The curtain of thermoplastic monofilaments 14 descending from the spinneret, passes through a cooling chamber represented at 15 followed by a stretching channel 16. The cooling air supply is represented by the arrows 17 and is supplied by blowers 18 also under the control of the control unit 24 mentioned previously. The cooling chamber and stretching channel may correspond to those of the aforementioned U.S. patents. The monofilaments are collected in the mat 11 on a sieve belt 20 which is displacable on rollers 21 driven by a motor 22 operated by the controller 24. The suction applied beneath the sieve belts 20 via the pump 23 is likewise determined by the controller 24. The air fed to the cooling chamber and stretching channel can be cooled as represented by the cooling unit 25 under the control of the control unit 24.
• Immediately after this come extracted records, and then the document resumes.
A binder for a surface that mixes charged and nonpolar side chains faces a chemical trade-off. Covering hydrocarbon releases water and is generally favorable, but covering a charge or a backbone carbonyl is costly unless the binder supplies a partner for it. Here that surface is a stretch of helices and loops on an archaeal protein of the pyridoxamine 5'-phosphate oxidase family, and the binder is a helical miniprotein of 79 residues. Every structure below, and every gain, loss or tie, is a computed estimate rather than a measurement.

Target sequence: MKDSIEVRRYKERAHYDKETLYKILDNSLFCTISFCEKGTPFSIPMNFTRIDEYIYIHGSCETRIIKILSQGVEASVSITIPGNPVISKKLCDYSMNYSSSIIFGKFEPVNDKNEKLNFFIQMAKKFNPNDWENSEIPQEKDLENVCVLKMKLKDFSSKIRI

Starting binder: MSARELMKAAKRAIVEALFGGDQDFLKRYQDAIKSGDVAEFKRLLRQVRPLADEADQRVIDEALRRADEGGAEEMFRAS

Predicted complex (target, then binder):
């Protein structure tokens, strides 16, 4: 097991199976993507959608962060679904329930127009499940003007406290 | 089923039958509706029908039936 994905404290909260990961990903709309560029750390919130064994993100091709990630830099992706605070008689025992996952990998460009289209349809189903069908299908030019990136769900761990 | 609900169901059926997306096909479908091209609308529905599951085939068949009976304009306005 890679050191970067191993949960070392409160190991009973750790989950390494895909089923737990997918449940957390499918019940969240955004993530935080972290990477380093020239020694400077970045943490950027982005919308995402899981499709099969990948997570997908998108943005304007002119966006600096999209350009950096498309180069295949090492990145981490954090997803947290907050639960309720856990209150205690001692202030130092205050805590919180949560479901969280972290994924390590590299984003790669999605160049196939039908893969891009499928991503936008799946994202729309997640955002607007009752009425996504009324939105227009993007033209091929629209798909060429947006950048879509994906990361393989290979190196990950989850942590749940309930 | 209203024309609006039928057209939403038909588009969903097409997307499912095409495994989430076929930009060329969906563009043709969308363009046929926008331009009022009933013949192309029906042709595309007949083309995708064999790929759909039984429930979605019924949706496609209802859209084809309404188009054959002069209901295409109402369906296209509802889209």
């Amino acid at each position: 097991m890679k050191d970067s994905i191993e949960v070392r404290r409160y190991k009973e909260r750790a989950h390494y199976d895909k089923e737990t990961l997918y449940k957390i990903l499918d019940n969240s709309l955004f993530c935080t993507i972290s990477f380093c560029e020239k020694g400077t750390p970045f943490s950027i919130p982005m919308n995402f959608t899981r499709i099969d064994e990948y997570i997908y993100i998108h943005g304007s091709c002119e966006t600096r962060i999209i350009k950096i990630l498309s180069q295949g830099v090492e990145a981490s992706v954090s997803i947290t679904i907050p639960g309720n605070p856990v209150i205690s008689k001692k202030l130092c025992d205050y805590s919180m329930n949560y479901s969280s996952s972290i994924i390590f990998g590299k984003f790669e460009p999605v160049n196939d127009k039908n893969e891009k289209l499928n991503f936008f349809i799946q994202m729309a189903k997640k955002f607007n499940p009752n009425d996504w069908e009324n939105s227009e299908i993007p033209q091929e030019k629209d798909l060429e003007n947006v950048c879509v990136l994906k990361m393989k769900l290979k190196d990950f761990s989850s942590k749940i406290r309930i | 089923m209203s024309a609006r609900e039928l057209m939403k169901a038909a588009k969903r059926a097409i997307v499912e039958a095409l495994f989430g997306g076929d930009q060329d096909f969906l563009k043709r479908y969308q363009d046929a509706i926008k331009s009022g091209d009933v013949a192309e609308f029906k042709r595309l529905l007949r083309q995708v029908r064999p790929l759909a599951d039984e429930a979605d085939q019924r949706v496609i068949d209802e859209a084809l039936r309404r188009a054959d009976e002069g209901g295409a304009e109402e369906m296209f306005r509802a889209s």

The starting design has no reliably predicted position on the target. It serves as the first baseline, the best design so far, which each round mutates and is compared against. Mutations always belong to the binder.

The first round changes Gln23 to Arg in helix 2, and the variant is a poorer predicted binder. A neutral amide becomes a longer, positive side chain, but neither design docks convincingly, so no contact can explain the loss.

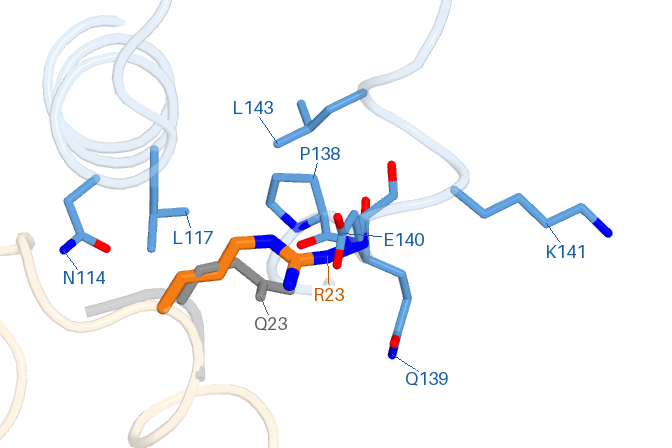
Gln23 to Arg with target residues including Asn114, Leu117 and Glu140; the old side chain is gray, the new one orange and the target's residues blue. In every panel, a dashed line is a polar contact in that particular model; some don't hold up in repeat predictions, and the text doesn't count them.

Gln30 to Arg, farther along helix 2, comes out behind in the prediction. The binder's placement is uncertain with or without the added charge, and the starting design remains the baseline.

The mat 11 passes between rolls 26 and 27 which may be heated and form a calender to compress the filaments of the mat against one another.
Downstream of the calendar 26, 27, is a heating zone 30 in which the mat 11 is contacted with hot air supplied by a heater 31 and a blower 32, the latter being operated by the controller 24. The temperature of the heater 31 is also controlled by the control unit 24.
Under the hood or in the heating stage 30, the mat is brought to the stretching temperature before it enters the biaxial stretching zone 40. The latter can comprise roll pairs 41 and 42 engaging the mat 11 at an upstream location and a roll pair 43, 44 engaging the mat at a downstream location. The speed of the rollers 43, 44 can be between two and four times the speed of the rollers 41, 42 to ensure a longitudinal stretch in the range of 100 to 400% as previously described. The longitudinal edges of the web are engaged between chains 45 and 46 at one side and between a corresponding pair of chains at the opposite side, the chains diverging from the roller pair 41, 42 to apply a transverse stretch to the web which has been heated to the stretching temperature at 30.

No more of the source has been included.